Personal information
- Full name: Geoff Robert Feehan
- Date of birth: 19 January 1935
- Date of death: 31 October 2022 (aged 87)
- Place of death: Adelaide, South Australia
- Original team(s): Wodonga, Elwood
- Height: 188 cm (6 ft 2 in)
- Weight: 83 kg (183 lb)

Playing career^{1}
- Years: Club / Games (Goals)
- 1957–1959: St Kilda / 44 (3)
- 1960–1963: Norwood / 56
- ^{1} Playing statistics correct to the end of 1963.

= Geoff Feehan =

Australian rules footballer (1935–2022)

Geoff Robert Feehan (19 January 1935 – 31 October 2022) was an Australian rules footballer who played with St Kilda in the Victorian Football League (VFL) and Norwood in the South Australian National Football League (SANFL).

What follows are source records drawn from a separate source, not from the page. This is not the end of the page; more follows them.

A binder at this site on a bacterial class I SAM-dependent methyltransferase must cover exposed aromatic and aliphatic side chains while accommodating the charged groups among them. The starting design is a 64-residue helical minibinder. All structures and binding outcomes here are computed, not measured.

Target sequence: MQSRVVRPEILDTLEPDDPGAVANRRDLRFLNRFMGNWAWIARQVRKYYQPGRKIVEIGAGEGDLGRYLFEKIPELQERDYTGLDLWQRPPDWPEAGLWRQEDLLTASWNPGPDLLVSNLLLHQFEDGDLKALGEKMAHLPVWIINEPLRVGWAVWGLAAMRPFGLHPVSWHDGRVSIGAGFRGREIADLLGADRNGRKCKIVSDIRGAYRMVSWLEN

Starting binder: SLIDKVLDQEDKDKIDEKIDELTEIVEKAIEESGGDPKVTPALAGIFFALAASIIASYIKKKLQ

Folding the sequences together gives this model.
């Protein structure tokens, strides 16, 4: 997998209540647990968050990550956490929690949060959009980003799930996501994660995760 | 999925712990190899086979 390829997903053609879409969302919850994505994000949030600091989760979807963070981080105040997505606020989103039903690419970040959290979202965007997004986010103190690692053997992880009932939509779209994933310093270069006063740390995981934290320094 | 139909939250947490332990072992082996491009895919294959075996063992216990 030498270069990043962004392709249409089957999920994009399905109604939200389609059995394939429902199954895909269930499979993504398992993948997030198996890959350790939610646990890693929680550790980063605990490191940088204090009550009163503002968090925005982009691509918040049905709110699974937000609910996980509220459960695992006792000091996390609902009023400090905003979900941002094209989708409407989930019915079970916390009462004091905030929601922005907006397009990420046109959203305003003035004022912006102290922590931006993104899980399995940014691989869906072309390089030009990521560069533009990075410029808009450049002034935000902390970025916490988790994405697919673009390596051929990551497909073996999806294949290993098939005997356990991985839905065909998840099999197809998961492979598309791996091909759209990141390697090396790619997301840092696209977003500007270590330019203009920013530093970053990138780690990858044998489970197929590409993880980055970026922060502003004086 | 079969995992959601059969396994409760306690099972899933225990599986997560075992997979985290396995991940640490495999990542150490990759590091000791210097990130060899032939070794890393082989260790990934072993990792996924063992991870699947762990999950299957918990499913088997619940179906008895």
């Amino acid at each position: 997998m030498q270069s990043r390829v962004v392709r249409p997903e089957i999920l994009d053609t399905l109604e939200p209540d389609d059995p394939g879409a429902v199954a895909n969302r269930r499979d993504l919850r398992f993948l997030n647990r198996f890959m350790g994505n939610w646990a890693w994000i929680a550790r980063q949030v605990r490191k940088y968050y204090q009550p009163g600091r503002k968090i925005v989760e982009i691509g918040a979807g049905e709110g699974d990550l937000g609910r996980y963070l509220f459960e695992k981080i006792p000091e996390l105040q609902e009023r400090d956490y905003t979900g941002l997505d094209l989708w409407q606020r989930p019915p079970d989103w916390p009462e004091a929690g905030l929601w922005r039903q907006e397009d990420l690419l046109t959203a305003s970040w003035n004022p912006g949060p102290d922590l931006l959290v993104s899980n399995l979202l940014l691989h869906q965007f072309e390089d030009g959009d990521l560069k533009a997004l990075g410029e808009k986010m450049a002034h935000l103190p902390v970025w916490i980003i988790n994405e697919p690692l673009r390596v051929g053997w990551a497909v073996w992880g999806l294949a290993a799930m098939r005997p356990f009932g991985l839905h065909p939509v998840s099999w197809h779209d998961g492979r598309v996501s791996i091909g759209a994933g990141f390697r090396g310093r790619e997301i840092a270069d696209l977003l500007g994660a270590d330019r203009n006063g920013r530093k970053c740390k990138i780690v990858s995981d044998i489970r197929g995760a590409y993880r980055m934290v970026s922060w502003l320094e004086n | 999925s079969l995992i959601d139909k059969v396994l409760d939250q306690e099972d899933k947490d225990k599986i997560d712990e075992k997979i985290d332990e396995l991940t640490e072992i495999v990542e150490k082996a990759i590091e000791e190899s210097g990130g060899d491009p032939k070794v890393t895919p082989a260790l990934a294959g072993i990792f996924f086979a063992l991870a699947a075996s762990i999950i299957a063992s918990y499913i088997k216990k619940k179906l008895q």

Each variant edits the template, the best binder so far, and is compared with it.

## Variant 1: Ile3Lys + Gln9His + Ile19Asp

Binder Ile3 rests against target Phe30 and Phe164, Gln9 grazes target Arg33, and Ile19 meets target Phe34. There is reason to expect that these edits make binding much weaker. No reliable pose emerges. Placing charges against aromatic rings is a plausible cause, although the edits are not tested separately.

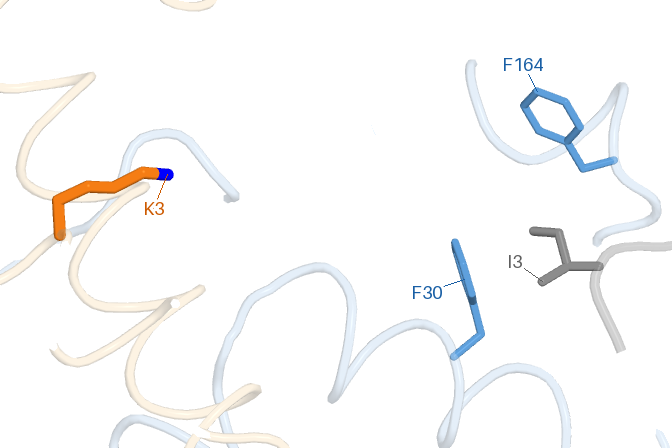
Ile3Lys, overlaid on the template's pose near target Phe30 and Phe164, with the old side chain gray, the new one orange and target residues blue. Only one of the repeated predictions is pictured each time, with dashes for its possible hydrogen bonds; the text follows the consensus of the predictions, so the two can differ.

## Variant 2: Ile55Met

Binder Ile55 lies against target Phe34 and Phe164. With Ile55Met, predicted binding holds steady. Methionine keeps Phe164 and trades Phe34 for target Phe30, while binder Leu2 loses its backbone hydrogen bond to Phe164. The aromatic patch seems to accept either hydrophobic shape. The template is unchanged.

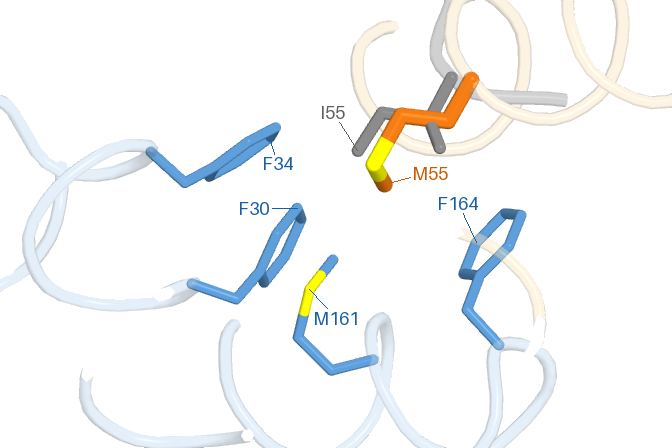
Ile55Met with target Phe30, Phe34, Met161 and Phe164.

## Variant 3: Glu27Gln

Originally from Wodonga, where he won the club's 1955 best and fairest award, Feehan also played for Melbourne club Elwood before joining St Kilda. During his career, Feehan was mostly used either as a defender or ruckman. He played all 18 games for St Kilda in the 1957 VFL season and added another 26 over the next two years.

He joined Norwood in 1960, who also signed Alan Killigrew, his coach from St Kilda. In four seasons at Norwood, Feehan played in two SANFL grand finals. He was one of his club's best performers in the 1960 Grand Final, which they lost by five points to North Adelaide and again suffered disappointment in 1961 when West Adelaide were too strong.